The textbook you need to understand spectroscopy for Remote Sensing
So, what is object parameter estimation using spectral data, i.e. spectroscopy? What is spectral discrimination? Do they have something in common? Can a machine learning approach help to tackle both problem?
This textbook course answers all these questions and more! The textbook book course presents not only the basic theoretical principles of spectroscopy, spectral matching, labeling and discrimination, but also a new novel method, the k-step methodology, that automates the entire process. Both for object parameter estimation and spectral discrimination!
A machine learning approach is incorporated to achieve the full automation; the simple genetic algorithm.
For all these topics, extensive measurements were collected and experiments were performed in order to prove the concept.

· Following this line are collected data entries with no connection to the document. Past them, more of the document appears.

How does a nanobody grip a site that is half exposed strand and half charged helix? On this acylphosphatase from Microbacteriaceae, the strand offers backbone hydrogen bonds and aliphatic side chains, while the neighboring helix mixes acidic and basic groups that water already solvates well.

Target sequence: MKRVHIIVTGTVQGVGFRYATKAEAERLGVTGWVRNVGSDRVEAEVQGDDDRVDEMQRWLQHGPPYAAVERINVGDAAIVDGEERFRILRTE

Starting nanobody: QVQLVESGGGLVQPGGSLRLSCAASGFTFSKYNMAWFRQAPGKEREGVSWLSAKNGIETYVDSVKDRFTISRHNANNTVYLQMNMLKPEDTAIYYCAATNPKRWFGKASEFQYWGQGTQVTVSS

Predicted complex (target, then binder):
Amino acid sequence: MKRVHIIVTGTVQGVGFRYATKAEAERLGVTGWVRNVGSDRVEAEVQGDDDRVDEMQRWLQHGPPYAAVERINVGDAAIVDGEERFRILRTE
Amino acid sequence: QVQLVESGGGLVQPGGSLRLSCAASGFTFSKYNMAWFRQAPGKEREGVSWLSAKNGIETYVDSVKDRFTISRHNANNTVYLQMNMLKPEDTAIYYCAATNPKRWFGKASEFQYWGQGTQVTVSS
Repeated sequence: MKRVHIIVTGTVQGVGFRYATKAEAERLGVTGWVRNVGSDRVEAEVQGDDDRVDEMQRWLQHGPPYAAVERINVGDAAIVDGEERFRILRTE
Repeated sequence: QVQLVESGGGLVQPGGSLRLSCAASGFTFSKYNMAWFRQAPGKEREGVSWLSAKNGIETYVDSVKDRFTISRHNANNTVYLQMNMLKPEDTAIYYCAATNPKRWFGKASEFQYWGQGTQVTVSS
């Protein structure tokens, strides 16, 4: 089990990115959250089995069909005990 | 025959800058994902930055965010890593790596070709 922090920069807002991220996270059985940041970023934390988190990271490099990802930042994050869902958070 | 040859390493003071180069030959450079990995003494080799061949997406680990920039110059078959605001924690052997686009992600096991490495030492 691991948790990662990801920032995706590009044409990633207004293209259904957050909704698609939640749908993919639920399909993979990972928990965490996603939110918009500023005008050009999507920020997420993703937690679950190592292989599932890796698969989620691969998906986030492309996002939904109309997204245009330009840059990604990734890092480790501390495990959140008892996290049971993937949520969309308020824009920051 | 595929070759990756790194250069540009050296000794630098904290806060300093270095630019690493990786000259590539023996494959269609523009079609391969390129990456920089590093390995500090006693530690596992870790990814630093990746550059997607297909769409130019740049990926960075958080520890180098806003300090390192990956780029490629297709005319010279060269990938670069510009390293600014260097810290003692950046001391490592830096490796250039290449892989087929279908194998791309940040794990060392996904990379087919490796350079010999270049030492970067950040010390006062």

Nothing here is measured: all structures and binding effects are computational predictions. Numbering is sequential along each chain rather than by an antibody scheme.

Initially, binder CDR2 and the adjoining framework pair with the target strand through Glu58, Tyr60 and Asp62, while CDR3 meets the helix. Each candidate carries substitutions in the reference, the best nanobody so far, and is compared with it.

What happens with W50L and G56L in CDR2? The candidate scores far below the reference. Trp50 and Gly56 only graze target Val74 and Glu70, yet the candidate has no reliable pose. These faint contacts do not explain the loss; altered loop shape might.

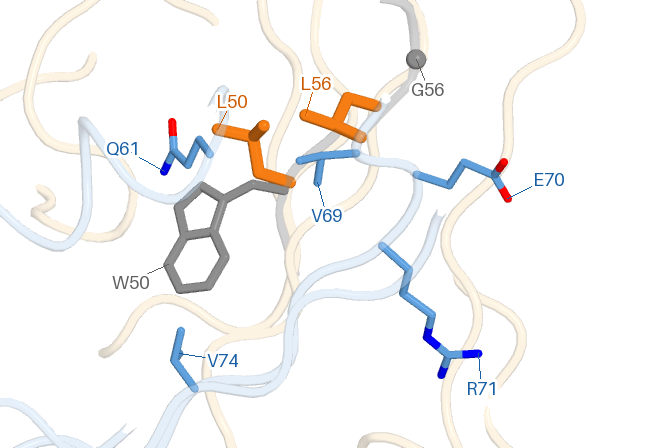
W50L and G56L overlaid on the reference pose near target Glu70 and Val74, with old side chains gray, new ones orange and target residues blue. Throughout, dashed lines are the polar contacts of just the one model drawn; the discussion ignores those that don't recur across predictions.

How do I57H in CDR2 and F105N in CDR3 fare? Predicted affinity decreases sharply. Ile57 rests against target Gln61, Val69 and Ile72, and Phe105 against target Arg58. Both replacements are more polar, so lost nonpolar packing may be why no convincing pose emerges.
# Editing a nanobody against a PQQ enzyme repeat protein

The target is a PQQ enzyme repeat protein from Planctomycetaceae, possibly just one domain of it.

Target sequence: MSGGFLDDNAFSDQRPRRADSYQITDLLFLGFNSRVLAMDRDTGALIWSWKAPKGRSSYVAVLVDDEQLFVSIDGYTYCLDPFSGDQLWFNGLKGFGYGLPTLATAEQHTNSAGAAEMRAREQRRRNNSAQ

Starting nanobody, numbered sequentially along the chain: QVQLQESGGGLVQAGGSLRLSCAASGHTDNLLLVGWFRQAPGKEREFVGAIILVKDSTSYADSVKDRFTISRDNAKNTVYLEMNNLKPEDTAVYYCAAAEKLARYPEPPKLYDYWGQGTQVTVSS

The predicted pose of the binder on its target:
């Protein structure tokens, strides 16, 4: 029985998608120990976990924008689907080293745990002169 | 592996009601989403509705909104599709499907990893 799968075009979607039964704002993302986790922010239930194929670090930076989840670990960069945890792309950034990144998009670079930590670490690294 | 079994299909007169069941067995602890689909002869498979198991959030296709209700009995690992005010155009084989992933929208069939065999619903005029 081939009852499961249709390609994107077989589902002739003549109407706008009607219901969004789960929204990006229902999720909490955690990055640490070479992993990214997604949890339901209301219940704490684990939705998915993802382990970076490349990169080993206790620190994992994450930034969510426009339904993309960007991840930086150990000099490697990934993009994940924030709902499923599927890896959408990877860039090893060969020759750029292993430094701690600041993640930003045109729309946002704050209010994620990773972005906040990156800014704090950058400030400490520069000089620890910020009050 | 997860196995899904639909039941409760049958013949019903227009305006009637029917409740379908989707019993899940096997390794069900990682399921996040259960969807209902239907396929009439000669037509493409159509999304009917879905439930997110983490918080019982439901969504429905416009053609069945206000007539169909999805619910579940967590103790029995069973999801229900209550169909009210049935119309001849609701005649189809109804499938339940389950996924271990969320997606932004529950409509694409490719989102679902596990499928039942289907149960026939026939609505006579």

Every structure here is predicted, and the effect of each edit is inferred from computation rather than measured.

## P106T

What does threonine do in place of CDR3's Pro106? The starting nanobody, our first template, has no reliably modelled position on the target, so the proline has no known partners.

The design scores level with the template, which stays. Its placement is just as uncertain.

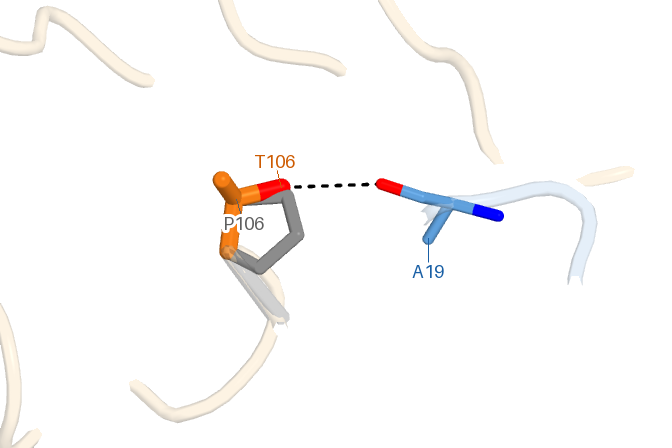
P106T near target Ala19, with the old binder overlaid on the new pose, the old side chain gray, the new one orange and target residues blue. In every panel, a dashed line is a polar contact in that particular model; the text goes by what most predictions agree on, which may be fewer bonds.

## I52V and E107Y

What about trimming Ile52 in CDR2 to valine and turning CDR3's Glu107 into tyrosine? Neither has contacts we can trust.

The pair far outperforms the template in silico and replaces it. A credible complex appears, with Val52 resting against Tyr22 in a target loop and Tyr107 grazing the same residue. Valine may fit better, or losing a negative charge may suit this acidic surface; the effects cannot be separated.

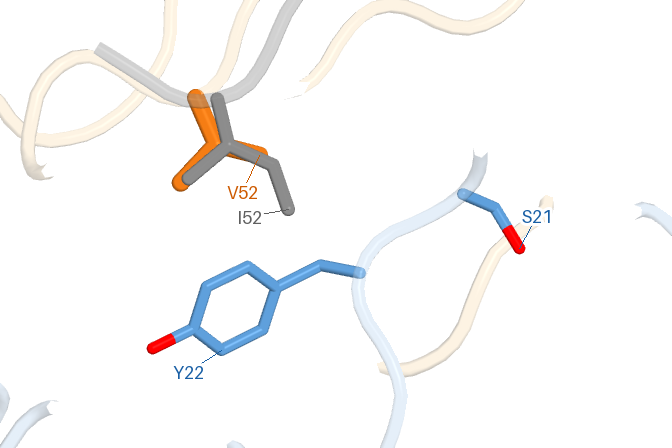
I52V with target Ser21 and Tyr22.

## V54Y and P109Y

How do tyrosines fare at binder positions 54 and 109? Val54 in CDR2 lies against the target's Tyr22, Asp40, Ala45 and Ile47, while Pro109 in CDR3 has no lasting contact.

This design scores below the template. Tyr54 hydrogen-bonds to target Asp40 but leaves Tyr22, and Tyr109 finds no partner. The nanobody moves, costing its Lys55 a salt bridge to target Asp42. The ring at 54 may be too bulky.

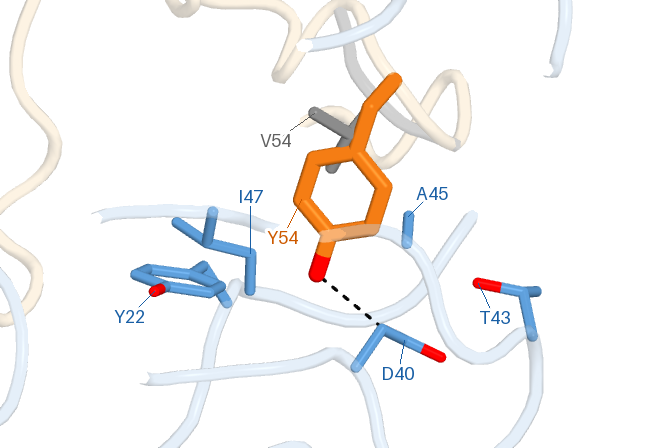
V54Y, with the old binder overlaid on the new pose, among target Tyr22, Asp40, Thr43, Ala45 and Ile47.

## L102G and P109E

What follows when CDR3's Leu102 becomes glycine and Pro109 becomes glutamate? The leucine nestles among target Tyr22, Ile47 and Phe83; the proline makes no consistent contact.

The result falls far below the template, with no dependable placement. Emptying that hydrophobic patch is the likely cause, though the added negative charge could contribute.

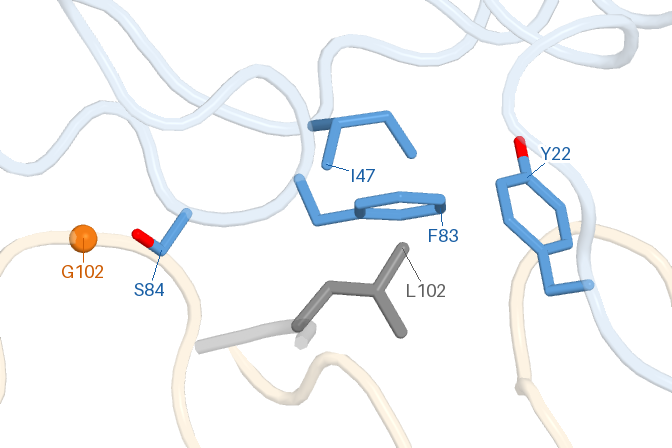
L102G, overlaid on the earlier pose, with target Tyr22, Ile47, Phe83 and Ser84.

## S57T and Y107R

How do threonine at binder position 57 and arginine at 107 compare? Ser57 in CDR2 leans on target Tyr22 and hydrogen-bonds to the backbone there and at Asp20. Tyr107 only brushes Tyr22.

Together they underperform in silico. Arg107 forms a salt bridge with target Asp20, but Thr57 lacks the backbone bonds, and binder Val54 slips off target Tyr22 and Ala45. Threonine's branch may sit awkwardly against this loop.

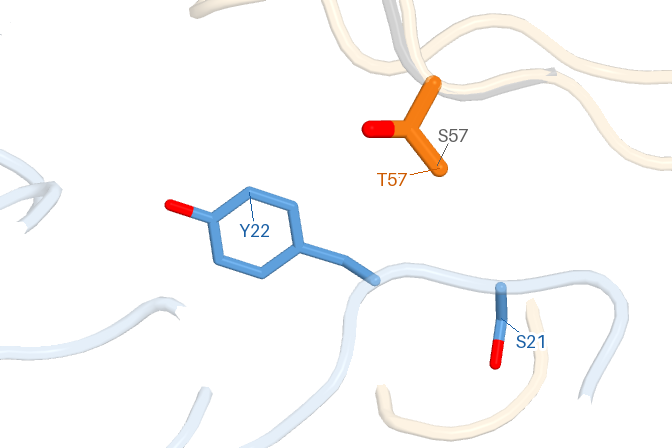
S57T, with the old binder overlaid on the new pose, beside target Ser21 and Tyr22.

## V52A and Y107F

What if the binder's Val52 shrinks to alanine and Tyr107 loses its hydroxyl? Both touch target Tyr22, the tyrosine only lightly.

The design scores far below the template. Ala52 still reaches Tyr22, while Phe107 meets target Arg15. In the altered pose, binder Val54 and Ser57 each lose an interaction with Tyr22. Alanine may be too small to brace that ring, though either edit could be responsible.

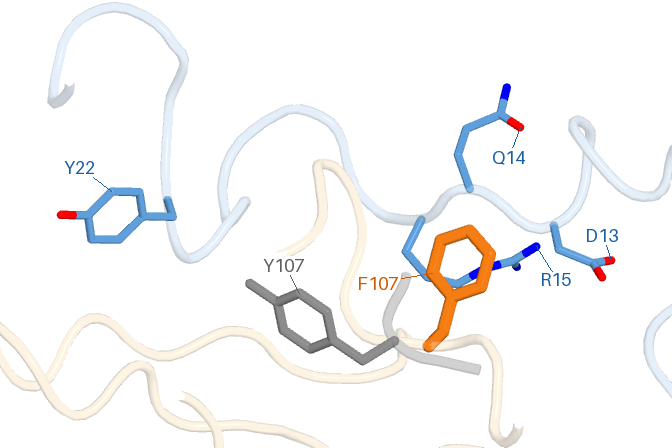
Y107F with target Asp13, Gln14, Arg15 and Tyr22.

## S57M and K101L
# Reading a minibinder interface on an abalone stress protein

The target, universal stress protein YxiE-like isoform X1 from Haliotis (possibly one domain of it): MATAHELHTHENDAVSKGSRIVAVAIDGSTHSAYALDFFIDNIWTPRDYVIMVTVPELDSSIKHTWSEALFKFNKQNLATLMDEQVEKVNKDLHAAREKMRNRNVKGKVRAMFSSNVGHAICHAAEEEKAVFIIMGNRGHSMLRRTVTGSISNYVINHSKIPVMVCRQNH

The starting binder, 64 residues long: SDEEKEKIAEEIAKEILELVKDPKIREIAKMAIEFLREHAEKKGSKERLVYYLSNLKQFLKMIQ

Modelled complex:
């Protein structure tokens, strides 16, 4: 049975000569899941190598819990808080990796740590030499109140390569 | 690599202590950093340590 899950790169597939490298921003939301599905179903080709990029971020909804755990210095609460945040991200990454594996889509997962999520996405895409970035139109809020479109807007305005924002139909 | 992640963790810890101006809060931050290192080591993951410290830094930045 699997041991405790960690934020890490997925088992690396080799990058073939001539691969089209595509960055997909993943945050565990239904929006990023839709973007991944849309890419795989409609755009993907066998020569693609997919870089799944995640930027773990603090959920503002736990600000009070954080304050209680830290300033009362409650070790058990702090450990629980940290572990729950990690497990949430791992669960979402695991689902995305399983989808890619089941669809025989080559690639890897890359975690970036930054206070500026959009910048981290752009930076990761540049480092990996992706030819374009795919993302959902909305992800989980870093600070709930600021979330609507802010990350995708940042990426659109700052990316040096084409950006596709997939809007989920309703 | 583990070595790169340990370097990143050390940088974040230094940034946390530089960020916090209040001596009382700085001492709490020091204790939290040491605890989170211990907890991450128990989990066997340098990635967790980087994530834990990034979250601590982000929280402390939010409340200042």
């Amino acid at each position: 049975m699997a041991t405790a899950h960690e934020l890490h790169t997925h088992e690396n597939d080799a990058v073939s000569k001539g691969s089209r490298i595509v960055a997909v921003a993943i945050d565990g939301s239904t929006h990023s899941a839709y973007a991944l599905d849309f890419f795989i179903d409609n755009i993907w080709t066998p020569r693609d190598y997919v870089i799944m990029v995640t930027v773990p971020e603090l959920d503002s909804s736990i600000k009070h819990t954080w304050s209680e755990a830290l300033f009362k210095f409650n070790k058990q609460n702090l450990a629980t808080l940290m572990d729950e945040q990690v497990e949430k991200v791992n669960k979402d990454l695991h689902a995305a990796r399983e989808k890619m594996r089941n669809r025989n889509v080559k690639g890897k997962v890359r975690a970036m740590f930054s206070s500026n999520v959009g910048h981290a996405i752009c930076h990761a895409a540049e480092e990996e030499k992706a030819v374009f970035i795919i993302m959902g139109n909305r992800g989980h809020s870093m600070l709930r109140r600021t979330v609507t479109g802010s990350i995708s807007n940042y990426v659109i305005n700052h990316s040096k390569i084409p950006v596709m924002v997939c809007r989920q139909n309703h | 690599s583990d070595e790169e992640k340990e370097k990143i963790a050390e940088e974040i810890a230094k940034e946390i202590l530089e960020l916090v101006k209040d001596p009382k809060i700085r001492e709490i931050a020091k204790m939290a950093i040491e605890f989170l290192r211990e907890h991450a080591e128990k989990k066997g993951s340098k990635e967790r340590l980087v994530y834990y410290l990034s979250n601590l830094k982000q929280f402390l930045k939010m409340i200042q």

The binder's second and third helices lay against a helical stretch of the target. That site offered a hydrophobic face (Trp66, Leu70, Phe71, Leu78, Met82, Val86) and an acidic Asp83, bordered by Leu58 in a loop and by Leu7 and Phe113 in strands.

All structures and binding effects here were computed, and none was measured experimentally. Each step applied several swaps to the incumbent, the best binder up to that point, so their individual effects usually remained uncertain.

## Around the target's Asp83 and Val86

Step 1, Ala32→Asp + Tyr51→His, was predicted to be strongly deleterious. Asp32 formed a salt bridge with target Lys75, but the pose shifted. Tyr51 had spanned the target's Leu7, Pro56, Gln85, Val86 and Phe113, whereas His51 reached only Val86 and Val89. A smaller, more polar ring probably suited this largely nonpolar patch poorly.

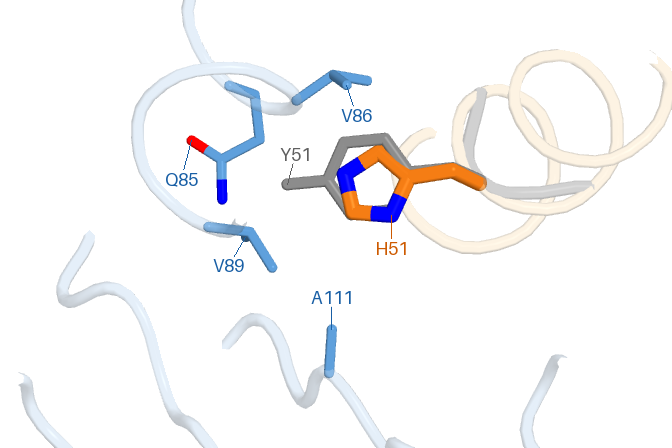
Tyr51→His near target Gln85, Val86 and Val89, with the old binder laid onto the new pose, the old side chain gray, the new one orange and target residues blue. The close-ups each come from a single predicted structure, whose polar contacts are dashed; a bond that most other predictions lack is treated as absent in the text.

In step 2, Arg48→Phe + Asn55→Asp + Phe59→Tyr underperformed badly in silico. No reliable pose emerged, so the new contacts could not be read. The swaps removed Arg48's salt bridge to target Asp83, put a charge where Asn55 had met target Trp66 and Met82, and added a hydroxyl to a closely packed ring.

Spectral measurements of different varieties of plants (vetch and lentil) were used to showcase the subtle spectral discrimination concept.
Regarding the parameter estimation, soil spectral measurements were taken along with chemical analysis to quantify the soil organic matter.
I'm a Remote Sensing and a Surveying Engineer. I received my degree from NTUA in 2010, where I also received my Ph.D. in hyperspectral remote sensing in 2016. From graduation in 2010, my career started as a Researcher Associate and Teaching Associate in the Laboratory of Remote Sensing of NTUA. From that time I also worked at several private companies as a Remote Sensing Expert and Geospatial Analyst. From the beginning of 2015 I was positioned as Senior Earth Observation Expert. During these years, I have participated in more than 20 funded European Commission and European Space Agency projects, have over 16 peer reviewed scientific publications in the field of Remote Sensing, and have an international patent in hyperspectral data compression.
My main research and professional interests are in the optical remote sensing area, where I specialize in data (images, point measurements) processing and algorithm design and development. Some of the software tools that I operate to accomplish my research and business dreams are SNAP, ENVI, IDL, QGIS, ERDAS Imagine, ArcGIS, and Python. I have been working with these tools since 2008.